A9: The study involved unobtrusive observations, raising issues around informed consent as participants were unaware they were being observed. Although no physical harm was done, the lack of consent and potential discomfort make it ethically questionable.
Q10: What were the ethical issues in Zimbardo’s (1973) Stanford Prison Experiment?
A10: Ethical concerns included psychological harm, as participants experienced significant stress and distress. There was limited informed consent since participants didn’t expect to be arrested at home, and privacy was compromised as arrests happened publicly.
Q11: Why was deception used in Milgram’s (1963) obedience study, and what ethical concerns did it raise?

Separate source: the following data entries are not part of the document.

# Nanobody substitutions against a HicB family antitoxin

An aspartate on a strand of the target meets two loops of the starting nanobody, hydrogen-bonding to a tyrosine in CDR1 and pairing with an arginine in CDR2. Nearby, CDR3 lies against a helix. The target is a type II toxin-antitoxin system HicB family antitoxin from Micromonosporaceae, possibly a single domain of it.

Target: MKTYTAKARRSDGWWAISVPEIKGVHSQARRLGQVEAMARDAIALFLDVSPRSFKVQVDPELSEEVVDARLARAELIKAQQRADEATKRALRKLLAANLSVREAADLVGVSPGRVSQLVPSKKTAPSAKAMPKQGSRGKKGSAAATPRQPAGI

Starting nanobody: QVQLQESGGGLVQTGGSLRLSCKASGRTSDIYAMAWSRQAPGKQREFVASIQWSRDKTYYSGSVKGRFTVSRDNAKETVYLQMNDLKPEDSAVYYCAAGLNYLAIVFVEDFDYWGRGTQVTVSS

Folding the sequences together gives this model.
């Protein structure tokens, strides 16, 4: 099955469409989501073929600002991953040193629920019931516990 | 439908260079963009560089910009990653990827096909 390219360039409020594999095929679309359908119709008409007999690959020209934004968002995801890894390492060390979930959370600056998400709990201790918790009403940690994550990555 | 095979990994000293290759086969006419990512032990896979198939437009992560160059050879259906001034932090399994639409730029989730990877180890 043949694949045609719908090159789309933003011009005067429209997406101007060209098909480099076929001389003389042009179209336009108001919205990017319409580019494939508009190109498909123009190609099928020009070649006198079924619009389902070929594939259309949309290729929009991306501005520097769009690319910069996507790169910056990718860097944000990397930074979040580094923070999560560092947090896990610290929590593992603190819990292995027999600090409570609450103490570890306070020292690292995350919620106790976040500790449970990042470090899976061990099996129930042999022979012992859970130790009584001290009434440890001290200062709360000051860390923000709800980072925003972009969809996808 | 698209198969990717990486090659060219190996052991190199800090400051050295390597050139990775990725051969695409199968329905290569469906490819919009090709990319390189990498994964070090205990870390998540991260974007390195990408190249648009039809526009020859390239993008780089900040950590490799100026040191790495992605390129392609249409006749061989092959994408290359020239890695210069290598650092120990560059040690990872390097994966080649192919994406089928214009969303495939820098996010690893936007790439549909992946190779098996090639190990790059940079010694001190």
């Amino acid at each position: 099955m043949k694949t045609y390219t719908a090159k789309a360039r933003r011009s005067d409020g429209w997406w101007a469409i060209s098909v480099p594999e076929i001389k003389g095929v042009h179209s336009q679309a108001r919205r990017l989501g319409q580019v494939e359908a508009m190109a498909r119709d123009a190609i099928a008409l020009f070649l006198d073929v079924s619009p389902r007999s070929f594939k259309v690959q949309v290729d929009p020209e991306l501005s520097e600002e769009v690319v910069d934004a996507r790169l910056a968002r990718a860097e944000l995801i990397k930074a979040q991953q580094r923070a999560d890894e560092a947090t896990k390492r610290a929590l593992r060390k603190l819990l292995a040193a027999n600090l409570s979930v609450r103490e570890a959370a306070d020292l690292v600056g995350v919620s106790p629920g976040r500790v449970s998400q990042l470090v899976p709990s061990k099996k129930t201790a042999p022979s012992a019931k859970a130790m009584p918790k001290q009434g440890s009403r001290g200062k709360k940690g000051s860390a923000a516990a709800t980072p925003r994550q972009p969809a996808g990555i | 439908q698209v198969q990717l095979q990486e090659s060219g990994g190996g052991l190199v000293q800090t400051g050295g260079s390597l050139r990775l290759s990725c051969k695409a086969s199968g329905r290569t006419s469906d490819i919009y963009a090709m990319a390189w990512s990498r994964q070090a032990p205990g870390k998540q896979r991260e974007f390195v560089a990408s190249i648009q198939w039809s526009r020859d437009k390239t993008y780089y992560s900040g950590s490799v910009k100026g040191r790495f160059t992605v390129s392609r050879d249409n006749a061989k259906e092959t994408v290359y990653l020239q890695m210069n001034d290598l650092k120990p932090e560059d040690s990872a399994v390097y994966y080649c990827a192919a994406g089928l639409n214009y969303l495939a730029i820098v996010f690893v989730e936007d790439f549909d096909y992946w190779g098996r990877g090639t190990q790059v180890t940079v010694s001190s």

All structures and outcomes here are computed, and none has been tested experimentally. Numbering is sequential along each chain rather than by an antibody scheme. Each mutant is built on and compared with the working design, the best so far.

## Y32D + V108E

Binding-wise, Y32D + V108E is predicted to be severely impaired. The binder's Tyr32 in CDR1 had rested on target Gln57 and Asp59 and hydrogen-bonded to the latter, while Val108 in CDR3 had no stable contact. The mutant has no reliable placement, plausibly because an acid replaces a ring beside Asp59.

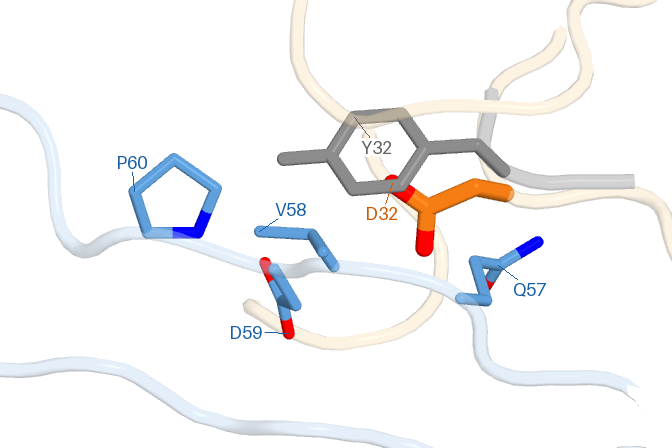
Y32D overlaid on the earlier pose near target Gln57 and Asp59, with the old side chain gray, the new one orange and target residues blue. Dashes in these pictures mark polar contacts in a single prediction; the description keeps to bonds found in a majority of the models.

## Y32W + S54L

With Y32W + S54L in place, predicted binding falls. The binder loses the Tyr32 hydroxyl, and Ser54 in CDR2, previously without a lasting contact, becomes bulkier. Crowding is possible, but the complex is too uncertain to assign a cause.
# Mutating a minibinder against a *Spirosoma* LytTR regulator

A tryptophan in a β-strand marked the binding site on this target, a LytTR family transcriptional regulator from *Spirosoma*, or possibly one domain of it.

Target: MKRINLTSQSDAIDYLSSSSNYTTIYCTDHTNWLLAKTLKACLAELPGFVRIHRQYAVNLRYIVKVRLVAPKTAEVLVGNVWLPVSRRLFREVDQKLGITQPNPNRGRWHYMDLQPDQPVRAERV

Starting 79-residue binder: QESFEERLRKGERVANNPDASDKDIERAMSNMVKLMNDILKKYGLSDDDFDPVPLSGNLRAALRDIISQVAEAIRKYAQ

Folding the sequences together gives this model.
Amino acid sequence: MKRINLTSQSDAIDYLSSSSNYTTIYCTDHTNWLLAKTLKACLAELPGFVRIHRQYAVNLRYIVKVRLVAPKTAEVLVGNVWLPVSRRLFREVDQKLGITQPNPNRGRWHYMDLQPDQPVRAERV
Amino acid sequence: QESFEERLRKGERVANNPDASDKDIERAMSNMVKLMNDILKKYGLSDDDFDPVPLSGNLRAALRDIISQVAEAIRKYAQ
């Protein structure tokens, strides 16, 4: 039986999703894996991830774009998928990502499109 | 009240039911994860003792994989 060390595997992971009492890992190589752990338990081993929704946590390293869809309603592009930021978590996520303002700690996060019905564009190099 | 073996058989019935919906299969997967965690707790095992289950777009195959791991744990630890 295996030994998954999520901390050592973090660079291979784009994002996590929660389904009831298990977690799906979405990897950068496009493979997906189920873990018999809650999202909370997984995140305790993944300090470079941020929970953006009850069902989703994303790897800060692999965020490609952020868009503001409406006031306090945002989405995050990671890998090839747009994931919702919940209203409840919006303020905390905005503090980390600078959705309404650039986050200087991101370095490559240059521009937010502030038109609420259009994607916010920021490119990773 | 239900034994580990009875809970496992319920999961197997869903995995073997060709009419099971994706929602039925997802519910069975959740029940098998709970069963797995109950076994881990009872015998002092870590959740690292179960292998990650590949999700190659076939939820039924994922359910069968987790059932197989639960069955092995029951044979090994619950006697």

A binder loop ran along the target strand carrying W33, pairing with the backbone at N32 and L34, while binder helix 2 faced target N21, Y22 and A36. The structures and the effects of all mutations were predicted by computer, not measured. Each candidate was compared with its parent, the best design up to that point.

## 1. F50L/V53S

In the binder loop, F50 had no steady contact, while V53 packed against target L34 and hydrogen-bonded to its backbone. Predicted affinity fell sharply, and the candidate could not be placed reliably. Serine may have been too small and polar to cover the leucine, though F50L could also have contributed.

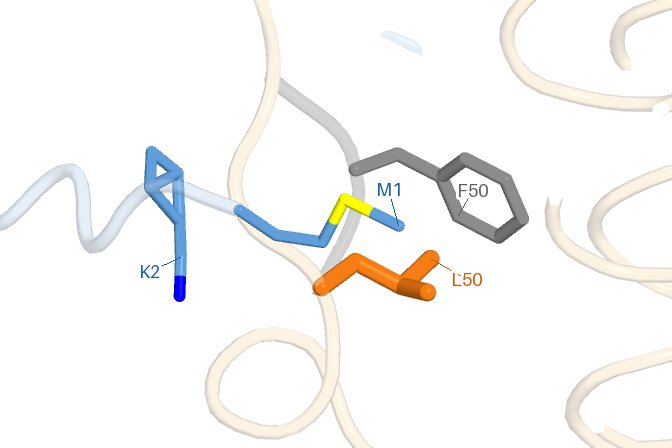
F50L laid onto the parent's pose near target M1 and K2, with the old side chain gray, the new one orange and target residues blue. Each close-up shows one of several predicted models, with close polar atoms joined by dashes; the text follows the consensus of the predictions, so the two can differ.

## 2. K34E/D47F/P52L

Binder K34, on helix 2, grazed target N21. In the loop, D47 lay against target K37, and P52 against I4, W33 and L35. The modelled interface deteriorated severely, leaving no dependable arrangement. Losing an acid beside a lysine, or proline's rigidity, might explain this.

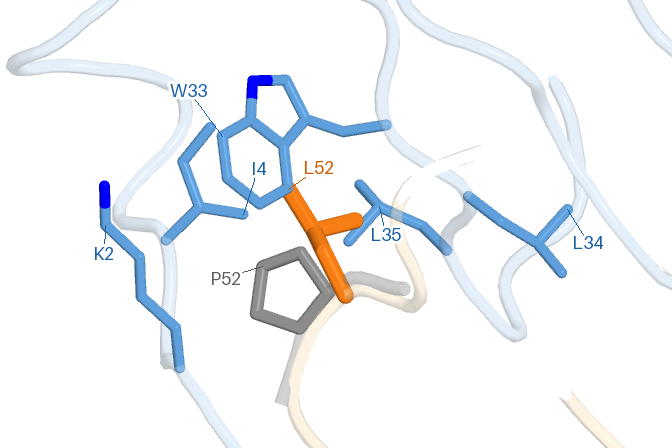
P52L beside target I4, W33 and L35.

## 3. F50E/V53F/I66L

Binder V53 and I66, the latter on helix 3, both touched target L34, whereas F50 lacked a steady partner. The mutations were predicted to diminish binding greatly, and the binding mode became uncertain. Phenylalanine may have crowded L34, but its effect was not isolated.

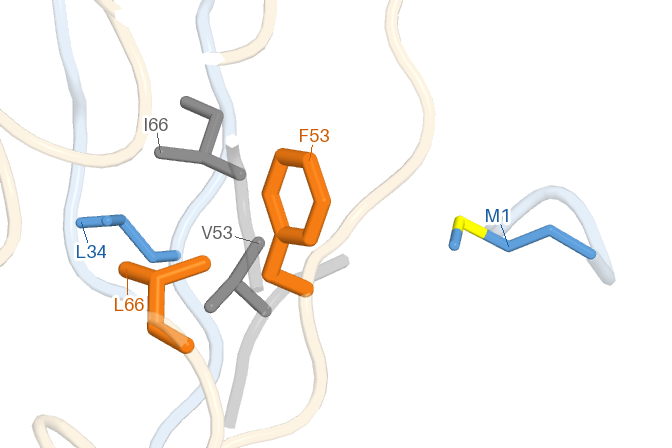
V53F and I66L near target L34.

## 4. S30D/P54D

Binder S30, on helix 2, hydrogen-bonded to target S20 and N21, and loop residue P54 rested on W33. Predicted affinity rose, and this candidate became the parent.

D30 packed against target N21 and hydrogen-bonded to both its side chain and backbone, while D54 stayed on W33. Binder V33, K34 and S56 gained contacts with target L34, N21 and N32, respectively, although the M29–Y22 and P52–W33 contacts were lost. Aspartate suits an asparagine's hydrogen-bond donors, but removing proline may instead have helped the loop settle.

A11: Deception was necessary to test genuine obedience, but it compromised informed consent as participants didn’t know the study’s true nature. The study caused psychological distress, raising concerns about harm and whether the deception was justified.

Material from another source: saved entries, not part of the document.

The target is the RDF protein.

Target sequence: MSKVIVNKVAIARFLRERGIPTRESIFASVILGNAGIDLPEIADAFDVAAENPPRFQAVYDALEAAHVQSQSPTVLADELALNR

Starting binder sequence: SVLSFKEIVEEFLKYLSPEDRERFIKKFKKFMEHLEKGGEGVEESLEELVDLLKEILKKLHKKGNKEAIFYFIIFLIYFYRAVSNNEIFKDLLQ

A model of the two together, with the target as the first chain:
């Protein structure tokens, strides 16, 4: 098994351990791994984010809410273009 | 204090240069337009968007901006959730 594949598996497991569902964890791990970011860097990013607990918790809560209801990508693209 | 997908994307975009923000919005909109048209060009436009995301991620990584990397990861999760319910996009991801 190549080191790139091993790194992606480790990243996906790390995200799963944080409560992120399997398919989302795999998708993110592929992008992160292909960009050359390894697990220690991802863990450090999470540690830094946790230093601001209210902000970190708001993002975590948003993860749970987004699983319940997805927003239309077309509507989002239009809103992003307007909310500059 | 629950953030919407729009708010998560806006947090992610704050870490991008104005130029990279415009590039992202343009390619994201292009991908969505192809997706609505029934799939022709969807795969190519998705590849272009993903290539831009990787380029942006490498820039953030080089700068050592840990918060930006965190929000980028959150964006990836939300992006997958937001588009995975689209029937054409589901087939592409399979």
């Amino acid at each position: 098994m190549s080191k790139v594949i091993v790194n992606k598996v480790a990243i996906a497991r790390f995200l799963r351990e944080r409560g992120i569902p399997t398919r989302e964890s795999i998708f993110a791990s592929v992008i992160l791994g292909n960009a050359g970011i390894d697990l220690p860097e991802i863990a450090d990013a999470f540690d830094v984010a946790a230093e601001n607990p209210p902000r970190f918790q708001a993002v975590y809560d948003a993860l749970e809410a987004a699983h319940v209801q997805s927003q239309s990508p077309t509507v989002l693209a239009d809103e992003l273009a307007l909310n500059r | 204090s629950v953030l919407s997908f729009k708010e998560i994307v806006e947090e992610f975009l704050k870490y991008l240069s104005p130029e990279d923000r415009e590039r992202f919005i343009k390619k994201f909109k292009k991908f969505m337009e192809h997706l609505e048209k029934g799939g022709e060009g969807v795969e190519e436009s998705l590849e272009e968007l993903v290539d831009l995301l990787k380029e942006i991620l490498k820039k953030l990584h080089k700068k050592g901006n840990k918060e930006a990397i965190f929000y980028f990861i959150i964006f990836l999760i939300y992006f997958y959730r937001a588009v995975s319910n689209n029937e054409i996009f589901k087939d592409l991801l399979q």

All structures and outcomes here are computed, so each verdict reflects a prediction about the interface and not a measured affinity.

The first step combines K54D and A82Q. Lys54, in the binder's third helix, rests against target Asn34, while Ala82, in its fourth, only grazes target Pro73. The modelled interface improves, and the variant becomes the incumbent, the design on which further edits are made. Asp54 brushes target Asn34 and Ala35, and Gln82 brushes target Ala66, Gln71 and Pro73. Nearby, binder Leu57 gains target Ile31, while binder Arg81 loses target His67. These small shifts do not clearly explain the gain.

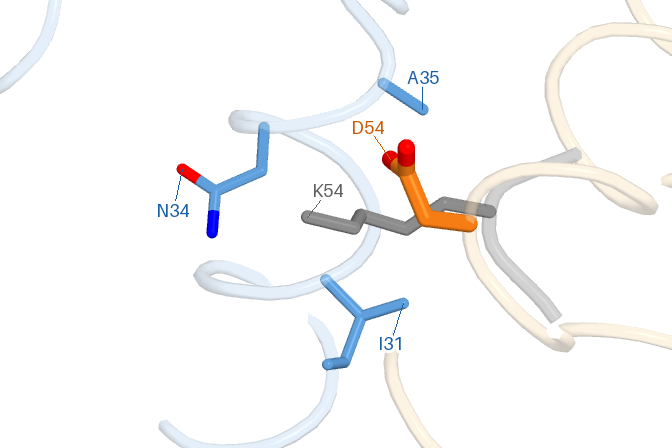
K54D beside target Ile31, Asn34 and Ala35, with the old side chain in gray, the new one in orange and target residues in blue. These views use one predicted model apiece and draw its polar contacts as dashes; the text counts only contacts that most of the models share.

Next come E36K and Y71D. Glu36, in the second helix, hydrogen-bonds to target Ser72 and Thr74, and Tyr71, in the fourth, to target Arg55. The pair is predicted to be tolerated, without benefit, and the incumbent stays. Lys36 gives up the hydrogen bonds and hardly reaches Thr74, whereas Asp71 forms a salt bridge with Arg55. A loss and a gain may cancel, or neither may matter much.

Q12: What are the three “Rs” in animal research ethics?
A12: The three “Rs” are:
Replacement: Use alternative methods if possible.
Reduction: Minimize the number of animals used.
Refinement: Improve procedures to reduce suffering.
Q13: Discuss the main ethical dilemma associated with animal research.
A13: The ethical dilemma centers on whether the potential benefits to human health justify the harm to animals. Although animal physiology often mirrors human systems, critics argue that ethical standards should protect animal welfare, while supporters focus on the value of research outcomes.
Q14: Define scientific misconduct and name four forms it can take.
A14: Scientific misconduct refers to unethical practices in research. The four main forms are:
Plagiarism: Using others’ work without credit.
Conflict of Interest: When personal gain influences research outcomes.
Fabricating Data: Making up data that didn’t exist.
Falsification of Data: Manipulating or selectively reporting data.
Q15: Give an example of a famous case of fabrication in psychological research.
A15: Diederik Stapel, a Dutch psychologist, fabricated data in at least 30 published studies. His actions significantly impacted the credibility of social psychology research.
Q16: Explain how conflicts of interest can bias research findings with an example.
A16: Conflicts of interest occur when a researcher’s personal or financial gain could skew results. For instance, Coca-Cola funded studies suggesting sugar doesn’t contribute to obesity, raising questions about the impartiality of these findings.
Q1: Why is data analysis considered an ethical issue in psychology?
A1: Data analysis and reporting require transparency to avoid misleading interpretations. Ethical data analysis ensures accurate representation of results, respects participant confidentiality, and avoids manipulation or selective reporting that could misrepresent findings.
Q2: Explain the difference between statistical significance and clinical significance.
A2: Statistical significance shows patterns in the data, indicating whether observed effects are likely due to chance. Clinical significance, however, considers if a treatment has a meaningful impact on participants, addressing practical implications beyond mere patterns.
Q3: Why is transparency important in data analysis, particularly regarding the replicability crisis?
A3: Transparency helps other researchers replicate studies and achieve similar results, which is crucial for scientific credibility. The replicability crisis—where studies often fail to replicate—highlights the need for clear data reporting and honest disclosure of limitations.
Q4: Outline the main steps in the data analysis process.
A4: The key steps are:
Collect: Gather data from surveys, experiments, or observations.
Organize: Use tools like Excel to structure data.
Analyze: Apply statistical methods to identify patterns.
Interpret: Draw conclusions to answer the research question.